- Opening Delimiter -
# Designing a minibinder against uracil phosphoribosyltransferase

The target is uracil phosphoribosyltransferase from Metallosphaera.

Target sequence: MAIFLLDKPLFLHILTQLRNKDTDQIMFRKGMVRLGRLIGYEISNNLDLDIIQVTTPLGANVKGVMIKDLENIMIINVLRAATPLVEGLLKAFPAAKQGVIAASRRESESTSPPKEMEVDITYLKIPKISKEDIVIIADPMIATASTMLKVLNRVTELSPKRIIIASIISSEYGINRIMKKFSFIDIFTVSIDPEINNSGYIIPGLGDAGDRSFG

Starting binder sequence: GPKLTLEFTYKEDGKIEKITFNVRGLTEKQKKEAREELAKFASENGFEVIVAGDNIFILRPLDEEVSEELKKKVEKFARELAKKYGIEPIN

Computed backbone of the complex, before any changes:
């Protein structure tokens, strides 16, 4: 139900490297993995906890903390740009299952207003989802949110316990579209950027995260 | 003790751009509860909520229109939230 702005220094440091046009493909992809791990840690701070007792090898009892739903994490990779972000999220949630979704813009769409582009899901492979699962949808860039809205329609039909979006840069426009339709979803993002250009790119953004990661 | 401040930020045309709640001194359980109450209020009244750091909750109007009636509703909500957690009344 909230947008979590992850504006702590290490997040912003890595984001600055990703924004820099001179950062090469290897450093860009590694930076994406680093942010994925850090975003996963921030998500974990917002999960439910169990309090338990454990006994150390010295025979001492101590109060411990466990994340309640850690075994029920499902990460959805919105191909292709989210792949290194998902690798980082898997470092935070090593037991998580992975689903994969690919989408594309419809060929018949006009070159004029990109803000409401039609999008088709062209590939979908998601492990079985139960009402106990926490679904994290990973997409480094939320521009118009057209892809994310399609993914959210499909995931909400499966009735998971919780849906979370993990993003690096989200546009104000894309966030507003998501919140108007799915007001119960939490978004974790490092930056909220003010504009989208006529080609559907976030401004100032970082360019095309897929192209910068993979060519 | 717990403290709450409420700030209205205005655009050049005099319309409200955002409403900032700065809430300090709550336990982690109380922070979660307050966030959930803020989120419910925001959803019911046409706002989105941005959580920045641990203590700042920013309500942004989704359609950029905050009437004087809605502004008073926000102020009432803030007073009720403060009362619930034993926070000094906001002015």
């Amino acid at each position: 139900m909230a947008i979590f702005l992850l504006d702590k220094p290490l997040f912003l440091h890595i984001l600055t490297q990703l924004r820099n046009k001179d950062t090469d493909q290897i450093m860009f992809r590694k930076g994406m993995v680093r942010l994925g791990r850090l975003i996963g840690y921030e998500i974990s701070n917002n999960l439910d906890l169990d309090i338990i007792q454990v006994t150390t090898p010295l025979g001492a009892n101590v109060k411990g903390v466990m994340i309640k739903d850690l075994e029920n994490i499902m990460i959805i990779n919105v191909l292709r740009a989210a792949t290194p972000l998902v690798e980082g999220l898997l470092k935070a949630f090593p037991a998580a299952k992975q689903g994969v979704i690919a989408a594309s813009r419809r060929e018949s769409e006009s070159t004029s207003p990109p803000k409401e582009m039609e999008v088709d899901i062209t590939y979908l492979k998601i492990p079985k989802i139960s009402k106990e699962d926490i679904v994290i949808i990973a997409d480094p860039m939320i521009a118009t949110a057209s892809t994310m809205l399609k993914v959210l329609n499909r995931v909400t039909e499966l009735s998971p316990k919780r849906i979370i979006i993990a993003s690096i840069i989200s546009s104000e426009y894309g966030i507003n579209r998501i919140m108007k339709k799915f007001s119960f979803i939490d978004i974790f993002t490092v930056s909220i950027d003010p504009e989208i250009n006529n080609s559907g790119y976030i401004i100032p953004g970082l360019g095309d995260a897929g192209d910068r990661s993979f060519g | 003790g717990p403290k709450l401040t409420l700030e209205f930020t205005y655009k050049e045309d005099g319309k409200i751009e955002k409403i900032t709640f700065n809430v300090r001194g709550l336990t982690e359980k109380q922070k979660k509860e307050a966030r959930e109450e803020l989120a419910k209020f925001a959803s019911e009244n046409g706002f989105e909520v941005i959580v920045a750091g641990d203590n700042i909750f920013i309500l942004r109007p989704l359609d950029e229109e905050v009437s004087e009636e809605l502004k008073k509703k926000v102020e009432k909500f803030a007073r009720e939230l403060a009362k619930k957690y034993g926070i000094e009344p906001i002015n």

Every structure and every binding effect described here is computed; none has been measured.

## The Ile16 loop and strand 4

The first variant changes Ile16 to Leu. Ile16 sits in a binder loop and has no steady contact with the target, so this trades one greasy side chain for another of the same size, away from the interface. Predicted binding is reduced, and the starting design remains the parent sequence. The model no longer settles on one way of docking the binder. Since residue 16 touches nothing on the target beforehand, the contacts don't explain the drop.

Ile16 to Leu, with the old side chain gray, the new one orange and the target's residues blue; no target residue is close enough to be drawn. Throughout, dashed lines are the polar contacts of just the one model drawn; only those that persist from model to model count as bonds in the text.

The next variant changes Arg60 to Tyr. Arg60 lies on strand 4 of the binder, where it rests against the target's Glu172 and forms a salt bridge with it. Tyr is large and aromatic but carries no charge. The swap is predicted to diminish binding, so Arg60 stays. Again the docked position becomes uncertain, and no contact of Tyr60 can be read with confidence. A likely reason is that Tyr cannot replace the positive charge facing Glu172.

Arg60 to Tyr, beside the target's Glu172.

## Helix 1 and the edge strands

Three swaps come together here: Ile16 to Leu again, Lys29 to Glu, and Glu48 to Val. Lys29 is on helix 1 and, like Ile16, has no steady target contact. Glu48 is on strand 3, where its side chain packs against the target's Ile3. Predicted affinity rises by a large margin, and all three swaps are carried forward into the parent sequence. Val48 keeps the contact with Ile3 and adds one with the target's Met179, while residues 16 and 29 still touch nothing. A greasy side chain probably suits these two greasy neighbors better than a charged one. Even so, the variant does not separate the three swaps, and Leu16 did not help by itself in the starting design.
- Closing Delimiter -
- Opening Delimiter -
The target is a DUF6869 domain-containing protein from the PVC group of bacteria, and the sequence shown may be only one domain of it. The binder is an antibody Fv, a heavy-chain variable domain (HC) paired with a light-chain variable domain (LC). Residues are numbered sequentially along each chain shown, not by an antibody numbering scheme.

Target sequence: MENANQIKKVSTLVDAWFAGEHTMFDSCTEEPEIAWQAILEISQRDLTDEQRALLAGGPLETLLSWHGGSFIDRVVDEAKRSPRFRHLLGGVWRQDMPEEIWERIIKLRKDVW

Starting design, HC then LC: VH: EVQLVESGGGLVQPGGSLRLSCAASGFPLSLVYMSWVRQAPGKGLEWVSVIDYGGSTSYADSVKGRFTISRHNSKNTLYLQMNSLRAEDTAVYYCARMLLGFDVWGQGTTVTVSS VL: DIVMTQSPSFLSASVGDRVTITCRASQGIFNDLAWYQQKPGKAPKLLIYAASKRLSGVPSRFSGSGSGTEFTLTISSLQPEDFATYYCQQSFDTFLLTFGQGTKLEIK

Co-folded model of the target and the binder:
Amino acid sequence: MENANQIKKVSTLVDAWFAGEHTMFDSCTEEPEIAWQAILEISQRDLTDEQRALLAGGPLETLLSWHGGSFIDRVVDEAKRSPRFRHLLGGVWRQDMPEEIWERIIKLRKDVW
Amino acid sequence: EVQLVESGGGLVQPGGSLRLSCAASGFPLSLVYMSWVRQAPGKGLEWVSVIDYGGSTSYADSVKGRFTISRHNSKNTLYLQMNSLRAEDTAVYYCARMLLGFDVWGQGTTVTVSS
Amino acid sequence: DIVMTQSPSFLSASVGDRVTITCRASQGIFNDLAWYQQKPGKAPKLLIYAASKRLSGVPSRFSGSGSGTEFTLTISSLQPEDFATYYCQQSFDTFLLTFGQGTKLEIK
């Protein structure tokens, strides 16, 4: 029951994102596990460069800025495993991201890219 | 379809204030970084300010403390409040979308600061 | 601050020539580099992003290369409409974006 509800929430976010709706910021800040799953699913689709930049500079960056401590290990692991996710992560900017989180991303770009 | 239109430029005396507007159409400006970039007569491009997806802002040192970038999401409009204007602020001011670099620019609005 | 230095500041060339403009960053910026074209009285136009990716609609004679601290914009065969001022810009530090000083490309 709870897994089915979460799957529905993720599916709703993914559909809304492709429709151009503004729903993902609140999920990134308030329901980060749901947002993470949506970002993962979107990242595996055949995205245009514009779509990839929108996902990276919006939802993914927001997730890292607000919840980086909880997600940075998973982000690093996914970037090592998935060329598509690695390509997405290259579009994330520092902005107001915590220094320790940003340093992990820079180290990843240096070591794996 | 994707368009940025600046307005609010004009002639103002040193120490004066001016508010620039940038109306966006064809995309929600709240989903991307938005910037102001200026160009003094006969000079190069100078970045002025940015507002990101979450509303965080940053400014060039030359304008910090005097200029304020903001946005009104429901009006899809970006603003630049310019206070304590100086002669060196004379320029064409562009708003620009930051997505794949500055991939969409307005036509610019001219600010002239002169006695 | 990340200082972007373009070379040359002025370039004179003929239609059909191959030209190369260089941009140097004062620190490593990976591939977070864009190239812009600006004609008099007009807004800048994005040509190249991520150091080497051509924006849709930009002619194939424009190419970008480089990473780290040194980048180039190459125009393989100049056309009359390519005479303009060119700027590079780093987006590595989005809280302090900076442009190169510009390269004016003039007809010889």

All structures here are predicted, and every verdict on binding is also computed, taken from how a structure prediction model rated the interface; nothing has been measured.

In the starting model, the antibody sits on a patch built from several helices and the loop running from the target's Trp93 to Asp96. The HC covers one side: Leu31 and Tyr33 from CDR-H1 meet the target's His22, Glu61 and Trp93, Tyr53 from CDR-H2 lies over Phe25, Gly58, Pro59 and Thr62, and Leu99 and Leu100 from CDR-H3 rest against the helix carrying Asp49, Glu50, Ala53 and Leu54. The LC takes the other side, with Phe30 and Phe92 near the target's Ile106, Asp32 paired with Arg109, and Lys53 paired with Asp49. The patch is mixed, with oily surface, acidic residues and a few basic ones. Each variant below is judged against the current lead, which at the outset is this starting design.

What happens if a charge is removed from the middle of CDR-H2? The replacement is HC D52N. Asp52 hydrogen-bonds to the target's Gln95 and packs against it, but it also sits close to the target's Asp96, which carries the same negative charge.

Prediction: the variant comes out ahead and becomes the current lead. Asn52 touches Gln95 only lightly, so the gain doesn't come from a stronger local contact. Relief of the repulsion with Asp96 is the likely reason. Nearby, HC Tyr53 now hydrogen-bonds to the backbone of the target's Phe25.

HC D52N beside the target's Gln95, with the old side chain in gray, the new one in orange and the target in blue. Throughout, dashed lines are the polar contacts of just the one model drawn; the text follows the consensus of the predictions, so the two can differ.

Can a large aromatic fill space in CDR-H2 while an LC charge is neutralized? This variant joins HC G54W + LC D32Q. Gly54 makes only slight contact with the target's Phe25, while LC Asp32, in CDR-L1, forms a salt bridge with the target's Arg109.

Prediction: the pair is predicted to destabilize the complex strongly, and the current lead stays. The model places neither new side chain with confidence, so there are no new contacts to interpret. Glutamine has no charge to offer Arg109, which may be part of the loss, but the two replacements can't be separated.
- Closing Delimiter -
WHAT YOU NEED TO DO:
Copy each line above where "measured" appears.

REPLY:
Every structure and every binding effect described here is computed; none has been measured.
All structures here are predicted, and every verdict on binding is also computed, taken from how a structure prediction model rated the interface; nothing has been measured.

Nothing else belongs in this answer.